Katherine Bouton, an editor at The New York Times, couldn’t hear what her colleagues were saying at daily editorial meetings. She had gone profoundly deaf in her left ear; her right was getting worse. Today, she wears a cochlear implant and a hearing aid.
“I wrote the book because I think people do not understand what so many people in the United States, and around the world for that matter, what their life is like on a daily basis. Serious hearing loss — it’s something you can’t just try it out for yourself. You can’t put earmuffs on and go outside and see what it’s like because it’s not just that you can’t hear, it’s that what you do hear is distorted,” Bouton said recently in a New York Times interview.
An estimated 17 percent of Americans suffer some degree of hearing loss. The research Bouton explores in her book looks at the association between hearing loss and dementia. Scientists have three theories:
- People with hearing loss isolate themselves, and social isolation can contribute to dementia.
- Those with hearing loss have more difficulty absorbing information because they strain so much to hear what people are saying.
- There may be a physical link between hearing loss and dementia.
The primary researcher in this space, Dr.
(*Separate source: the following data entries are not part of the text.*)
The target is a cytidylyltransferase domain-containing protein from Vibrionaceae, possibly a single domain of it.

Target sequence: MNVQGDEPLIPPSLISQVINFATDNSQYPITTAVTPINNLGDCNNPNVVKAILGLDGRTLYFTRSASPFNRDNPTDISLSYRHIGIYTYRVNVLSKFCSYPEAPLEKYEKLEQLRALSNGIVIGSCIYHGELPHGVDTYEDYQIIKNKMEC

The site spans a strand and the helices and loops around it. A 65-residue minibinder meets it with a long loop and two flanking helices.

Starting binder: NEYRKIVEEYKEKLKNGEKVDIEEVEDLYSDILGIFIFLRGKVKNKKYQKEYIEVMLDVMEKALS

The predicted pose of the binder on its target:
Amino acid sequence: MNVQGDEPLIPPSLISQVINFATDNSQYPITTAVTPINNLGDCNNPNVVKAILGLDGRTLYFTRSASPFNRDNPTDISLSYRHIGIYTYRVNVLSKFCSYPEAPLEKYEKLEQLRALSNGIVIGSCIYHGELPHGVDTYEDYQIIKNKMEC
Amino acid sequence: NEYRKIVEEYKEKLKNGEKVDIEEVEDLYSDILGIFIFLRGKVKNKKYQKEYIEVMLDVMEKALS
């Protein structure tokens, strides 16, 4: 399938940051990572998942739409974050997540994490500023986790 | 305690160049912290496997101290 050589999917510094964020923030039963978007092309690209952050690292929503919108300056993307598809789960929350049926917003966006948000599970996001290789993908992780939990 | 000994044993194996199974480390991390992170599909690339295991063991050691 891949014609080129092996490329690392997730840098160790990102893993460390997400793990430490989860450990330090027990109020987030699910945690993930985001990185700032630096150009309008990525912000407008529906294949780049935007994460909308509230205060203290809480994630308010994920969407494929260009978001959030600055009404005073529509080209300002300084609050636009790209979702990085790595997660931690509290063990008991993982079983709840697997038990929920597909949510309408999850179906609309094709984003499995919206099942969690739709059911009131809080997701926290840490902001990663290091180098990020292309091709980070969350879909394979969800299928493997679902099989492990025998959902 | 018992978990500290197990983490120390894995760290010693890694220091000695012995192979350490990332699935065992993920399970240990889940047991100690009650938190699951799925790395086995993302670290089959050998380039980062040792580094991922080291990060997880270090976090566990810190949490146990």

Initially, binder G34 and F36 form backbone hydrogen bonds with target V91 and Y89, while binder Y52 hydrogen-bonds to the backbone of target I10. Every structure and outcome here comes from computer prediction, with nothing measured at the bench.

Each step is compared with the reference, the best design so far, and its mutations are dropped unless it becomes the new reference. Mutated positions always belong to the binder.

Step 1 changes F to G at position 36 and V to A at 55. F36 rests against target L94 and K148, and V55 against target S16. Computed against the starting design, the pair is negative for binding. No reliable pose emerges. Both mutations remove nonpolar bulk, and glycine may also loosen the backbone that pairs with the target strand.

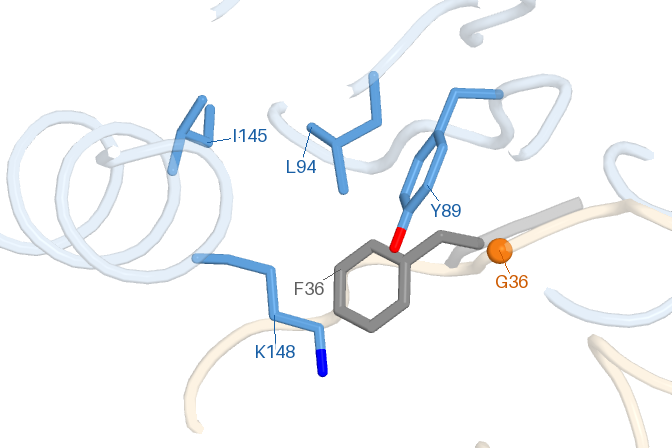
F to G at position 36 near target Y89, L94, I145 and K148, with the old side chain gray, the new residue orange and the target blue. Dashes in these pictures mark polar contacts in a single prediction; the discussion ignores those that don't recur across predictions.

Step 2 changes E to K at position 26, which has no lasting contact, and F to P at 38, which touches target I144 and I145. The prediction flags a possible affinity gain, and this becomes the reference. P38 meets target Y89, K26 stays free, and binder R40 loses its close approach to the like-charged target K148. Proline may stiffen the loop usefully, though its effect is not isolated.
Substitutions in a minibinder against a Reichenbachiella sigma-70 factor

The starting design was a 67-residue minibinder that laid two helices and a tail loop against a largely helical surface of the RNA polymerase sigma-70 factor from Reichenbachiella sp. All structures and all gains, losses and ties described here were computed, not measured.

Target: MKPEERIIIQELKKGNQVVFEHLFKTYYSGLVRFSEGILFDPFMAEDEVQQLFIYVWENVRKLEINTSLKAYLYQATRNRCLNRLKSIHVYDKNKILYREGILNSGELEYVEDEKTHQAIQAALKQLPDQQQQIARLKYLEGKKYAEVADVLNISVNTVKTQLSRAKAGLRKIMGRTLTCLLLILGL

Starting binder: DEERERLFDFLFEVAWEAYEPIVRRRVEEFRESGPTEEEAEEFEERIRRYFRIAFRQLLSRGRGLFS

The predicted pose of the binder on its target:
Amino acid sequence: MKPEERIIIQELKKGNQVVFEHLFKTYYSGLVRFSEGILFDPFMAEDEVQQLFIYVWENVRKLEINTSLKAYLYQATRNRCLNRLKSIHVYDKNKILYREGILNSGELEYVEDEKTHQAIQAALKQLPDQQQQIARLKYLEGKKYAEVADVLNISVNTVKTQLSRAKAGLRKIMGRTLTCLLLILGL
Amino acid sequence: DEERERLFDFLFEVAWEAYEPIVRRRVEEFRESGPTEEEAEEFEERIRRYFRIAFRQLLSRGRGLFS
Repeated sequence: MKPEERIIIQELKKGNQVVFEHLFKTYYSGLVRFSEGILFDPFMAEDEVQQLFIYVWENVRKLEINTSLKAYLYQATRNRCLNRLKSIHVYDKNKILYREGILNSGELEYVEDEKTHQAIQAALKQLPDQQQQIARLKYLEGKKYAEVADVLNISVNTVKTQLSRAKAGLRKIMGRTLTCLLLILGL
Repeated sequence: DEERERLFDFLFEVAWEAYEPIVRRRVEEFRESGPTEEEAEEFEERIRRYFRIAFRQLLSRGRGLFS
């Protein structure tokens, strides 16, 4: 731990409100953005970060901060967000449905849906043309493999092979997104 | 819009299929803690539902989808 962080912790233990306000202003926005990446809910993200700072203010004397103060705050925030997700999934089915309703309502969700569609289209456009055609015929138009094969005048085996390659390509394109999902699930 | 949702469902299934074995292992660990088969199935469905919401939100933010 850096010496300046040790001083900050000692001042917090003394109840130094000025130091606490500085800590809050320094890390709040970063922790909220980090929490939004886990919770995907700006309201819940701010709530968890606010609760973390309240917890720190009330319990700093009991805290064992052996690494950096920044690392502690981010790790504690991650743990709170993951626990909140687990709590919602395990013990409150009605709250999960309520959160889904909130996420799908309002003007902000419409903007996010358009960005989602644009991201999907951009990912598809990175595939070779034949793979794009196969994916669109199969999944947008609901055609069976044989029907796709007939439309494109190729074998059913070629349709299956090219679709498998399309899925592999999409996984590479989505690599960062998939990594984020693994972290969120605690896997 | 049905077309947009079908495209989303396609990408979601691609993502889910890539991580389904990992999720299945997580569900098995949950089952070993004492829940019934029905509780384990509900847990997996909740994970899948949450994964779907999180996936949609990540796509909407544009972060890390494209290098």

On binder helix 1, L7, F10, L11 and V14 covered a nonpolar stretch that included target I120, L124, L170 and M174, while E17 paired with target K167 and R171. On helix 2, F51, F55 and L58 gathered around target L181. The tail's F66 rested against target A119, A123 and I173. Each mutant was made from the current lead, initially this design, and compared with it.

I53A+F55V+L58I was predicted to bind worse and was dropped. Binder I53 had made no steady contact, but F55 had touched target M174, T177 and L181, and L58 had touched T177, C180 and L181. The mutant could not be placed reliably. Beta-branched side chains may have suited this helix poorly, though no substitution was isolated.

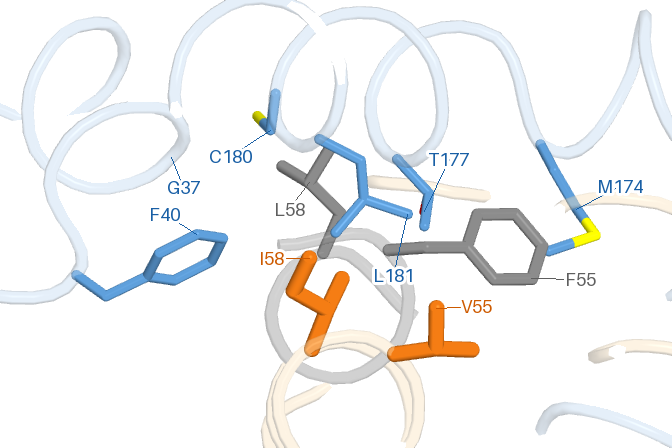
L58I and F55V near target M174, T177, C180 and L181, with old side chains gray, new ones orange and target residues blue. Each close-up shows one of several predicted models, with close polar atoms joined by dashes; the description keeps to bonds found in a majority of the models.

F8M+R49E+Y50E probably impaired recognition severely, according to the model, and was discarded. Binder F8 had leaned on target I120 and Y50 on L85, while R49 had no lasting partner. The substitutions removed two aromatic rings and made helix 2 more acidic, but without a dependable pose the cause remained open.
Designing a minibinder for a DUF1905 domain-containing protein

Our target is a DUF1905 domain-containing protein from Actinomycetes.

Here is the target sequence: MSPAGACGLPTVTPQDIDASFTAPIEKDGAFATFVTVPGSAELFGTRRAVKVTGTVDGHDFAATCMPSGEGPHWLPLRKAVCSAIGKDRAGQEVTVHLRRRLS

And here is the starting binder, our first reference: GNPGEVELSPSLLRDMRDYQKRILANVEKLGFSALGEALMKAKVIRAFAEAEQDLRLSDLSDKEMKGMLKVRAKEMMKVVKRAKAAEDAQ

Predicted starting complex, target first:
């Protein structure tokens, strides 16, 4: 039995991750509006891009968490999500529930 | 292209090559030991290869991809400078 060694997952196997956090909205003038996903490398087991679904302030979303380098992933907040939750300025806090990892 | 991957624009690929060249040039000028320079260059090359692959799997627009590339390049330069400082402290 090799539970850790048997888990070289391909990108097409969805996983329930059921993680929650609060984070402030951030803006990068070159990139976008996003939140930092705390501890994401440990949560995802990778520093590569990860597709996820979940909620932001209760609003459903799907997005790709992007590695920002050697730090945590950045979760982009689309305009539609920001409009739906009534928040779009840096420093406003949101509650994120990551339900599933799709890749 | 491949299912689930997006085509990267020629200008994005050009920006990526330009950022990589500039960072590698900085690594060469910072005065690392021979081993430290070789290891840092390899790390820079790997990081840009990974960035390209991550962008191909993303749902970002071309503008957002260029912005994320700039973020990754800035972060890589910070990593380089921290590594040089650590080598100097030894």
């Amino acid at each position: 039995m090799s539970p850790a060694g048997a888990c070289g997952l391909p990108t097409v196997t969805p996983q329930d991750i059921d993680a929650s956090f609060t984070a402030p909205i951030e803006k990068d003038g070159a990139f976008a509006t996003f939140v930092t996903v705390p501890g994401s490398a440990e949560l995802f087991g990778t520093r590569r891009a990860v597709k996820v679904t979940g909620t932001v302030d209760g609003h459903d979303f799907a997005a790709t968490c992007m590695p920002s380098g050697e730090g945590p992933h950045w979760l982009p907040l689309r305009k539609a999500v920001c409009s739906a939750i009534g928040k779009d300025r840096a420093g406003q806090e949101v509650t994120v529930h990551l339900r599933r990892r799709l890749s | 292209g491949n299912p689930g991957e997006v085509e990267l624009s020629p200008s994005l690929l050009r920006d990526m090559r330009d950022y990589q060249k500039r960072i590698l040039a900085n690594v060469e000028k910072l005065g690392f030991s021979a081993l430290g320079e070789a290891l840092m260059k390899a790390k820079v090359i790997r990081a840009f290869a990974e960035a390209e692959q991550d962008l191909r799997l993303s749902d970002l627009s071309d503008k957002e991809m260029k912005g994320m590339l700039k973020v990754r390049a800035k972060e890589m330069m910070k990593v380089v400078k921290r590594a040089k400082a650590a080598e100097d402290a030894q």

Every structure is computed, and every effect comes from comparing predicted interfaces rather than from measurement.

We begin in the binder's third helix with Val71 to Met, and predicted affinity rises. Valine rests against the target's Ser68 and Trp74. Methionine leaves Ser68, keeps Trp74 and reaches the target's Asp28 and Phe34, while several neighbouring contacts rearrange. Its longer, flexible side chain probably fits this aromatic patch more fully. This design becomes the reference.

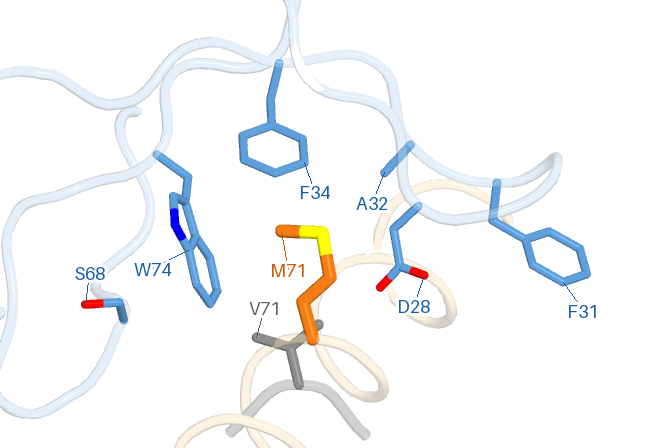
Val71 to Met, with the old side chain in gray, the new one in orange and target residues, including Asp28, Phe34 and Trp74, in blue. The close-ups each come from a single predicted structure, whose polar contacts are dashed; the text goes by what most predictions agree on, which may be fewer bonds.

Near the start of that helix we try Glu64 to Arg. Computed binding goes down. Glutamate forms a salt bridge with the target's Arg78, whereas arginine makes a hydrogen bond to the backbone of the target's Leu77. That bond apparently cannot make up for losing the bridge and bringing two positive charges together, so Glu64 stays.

Frank Lin, is currently conducting a longitudinal study to measure the cognitive abilities and social functioning of older adults with hearing loss.
This research has potentially great implications for the way doctors treat hearing loss and the way seniors choose to age in place.
“If these studies between hearing loss and dementia turn out to be accurate,” Bouton says, “as we get older that means a really considerable number of people having earlier and more serious dementia, which is — it’s bad for them, but it’s a huge cost factor in terms of public health.”